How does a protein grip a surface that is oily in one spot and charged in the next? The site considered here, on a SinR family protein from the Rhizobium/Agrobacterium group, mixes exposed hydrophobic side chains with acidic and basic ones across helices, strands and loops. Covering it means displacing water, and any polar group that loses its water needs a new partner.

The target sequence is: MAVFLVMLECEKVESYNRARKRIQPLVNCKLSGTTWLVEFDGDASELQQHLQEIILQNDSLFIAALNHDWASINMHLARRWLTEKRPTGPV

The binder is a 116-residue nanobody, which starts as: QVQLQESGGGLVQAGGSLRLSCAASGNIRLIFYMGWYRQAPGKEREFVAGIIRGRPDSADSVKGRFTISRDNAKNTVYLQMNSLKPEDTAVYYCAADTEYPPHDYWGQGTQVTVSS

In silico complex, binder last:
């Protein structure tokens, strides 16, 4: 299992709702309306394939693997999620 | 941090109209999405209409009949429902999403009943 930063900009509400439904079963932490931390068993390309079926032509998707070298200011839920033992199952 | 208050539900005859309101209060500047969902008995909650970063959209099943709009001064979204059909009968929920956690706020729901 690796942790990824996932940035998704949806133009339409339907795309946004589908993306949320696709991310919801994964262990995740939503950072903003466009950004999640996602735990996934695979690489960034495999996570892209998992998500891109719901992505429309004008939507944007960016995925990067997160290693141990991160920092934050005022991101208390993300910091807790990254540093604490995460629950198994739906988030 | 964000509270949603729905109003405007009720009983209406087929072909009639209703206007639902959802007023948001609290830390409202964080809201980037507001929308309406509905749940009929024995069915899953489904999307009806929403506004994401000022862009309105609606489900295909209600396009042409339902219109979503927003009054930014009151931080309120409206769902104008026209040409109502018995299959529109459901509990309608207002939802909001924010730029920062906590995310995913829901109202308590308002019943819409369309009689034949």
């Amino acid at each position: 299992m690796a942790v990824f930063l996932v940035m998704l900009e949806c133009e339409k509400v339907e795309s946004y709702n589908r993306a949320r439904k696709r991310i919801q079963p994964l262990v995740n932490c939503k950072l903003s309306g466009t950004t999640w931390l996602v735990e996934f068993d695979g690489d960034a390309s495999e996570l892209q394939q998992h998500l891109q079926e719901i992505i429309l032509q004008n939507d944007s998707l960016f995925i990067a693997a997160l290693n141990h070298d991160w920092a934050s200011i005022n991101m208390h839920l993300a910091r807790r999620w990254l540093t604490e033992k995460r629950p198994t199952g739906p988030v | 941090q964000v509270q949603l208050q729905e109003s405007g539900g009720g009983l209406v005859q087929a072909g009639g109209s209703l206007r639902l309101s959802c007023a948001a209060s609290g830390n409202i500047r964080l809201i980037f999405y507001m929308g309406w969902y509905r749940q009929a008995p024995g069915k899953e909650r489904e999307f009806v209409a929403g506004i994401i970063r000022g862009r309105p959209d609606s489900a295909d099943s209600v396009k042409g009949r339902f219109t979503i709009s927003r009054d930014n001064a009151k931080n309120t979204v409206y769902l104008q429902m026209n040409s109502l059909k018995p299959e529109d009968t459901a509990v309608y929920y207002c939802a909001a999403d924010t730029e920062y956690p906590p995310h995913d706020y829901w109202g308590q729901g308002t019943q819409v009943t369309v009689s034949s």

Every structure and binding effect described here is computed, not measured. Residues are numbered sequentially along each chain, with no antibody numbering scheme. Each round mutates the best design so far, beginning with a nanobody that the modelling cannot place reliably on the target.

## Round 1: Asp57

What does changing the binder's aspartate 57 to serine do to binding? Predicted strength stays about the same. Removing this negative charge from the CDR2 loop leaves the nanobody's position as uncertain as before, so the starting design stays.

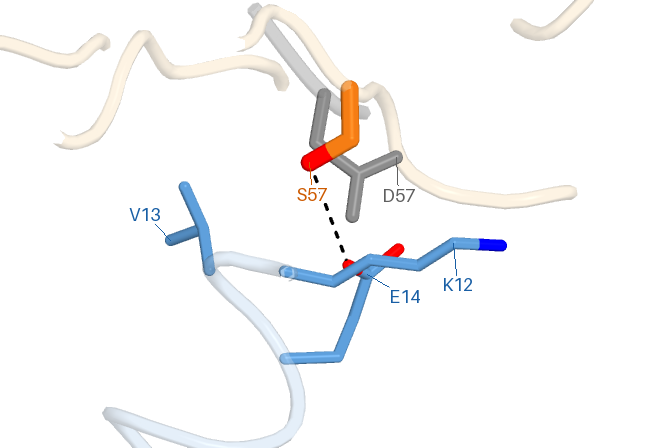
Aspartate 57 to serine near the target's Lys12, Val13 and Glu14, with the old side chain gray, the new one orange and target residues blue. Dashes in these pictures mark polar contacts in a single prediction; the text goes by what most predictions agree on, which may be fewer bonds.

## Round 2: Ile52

· · · ·

An exact copy of all the data above is required; omit any pictures.

SOLVED EXERCISE:
How does a protein grip a surface that is oily in one spot and charged in the next? The site considered here, on a SinR family protein from the Rhizobium/Agrobacterium group, mixes exposed hydrophobic side chains with acidic and basic ones across helices, strands and loops. Covering it means displacing water, and any polar group that loses its water needs a new partner.

The target sequence is: MAVFLVMLECEKVESYNRARKRIQPLVNCKLSGTTWLVEFDGDASELQQHLQEIILQNDSLFIAALNHDWASINMHLARRWLTEKRPTGPV

The binder is a 116-residue nanobody, which starts as: QVQLQESGGGLVQAGGSLRLSCAASGNIRLIFYMGWYRQAPGKEREFVAGIIRGRPDSADSVKGRFTISRDNAKNTVYLQMNSLKPEDTAVYYCAADTEYPPHDYWGQGTQVTVSS

In silico complex, binder last:
């Protein structure tokens, strides 16, 4: 299992709702309306394939693997999620 | 941090109209999405209409009949429902999403009943 930063900009509400439904079963932490931390068993390309079926032509998707070298200011839920033992199952 | 208050539900005859309101209060500047969902008995909650970063959209099943709009001064979204059909009968929920956690706020729901 690796942790990824996932940035998704949806133009339409339907795309946004589908993306949320696709991310919801994964262990995740939503950072903003466009950004999640996602735990996934695979690489960034495999996570892209998992998500891109719901992505429309004008939507944007960016995925990067997160290693141990991160920092934050005022991101208390993300910091807790990254540093604490995460629950198994739906988030 | 964000509270949603729905109003405007009720009983209406087929072909009639209703206007639902959802007023948001609290830390409202964080809201980037507001929308309406509905749940009929024995069915899953489904999307009806929403506004994401000022862009309105609606489900295909209600396009042409339902219109979503927003009054930014009151931080309120409206769902104008026209040409109502018995299959529109459901509990309608207002939802909001924010730029920062906590995310995913829901109202308590308002019943819409369309009689034949």
């Amino acid at each position: 299992m690796a942790v990824f930063l996932v940035m998704l900009e949806c133009e339409k509400v339907e795309s946004y709702n589908r993306a949320r439904k696709r991310i919801q079963p994964l262990v995740n932490c939503k950072l903003s309306g466009t950004t999640w931390l996602v735990e996934f068993d695979g690489d960034a390309s495999e996570l892209q394939q998992h998500l891109q079926e719901i992505i429309l032509q004008n939507d944007s998707l960016f995925i990067a693997a997160l290693n141990h070298d991160w920092a934050s200011i005022n991101m208390h839920l993300a910091r807790r999620w990254l540093t604490e033992k995460r629950p198994t199952g739906p988030v | 941090q964000v509270q949603l208050q729905e109003s405007g539900g009720g009983l209406v005859q087929a072909g009639g109209s209703l206007r639902l309101s959802c007023a948001a209060s609290g830390n409202i500047r964080l809201i980037f999405y507001m929308g309406w969902y509905r749940q009929a008995p024995g069915k899953e909650r489904e999307f009806v209409a929403g506004i994401i970063r000022g862009r309105p959209d609606s489900a295909d099943s209600v396009k042409g009949r339902f219109t979503i709009s927003r009054d930014n001064a009151k931080n309120t979204v409206y769902l104008q429902m026209n040409s109502l059909k018995p299959e529109d009968t459901a509990v309608y929920y207002c939802a909001a999403d924010t730029e920062y956690p906590p995310h995913d706020y829901w109202g308590q729901g308002t019943q819409v009943t369309v009689s034949s």

Every structure and binding effect described here is computed, not measured. Residues are numbered sequentially along each chain, with no antibody numbering scheme. Each round mutates the best design so far, beginning with a nanobody that the modelling cannot place reliably on the target.

## Round 1: Asp57

What does changing the binder's aspartate 57 to serine do to binding? Predicted strength stays about the same. Removing this negative charge from the CDR2 loop leaves the nanobody's position as uncertain as before, so the starting design stays.

Aspartate 57 to serine near the target's Lys12, Val13 and Glu14, with the old side chain gray, the new one orange and target residues blue. Dashes in these pictures mark polar contacts in a single prediction; the text goes by what most predictions agree on, which may be fewer bonds.

## Round 2: Ile52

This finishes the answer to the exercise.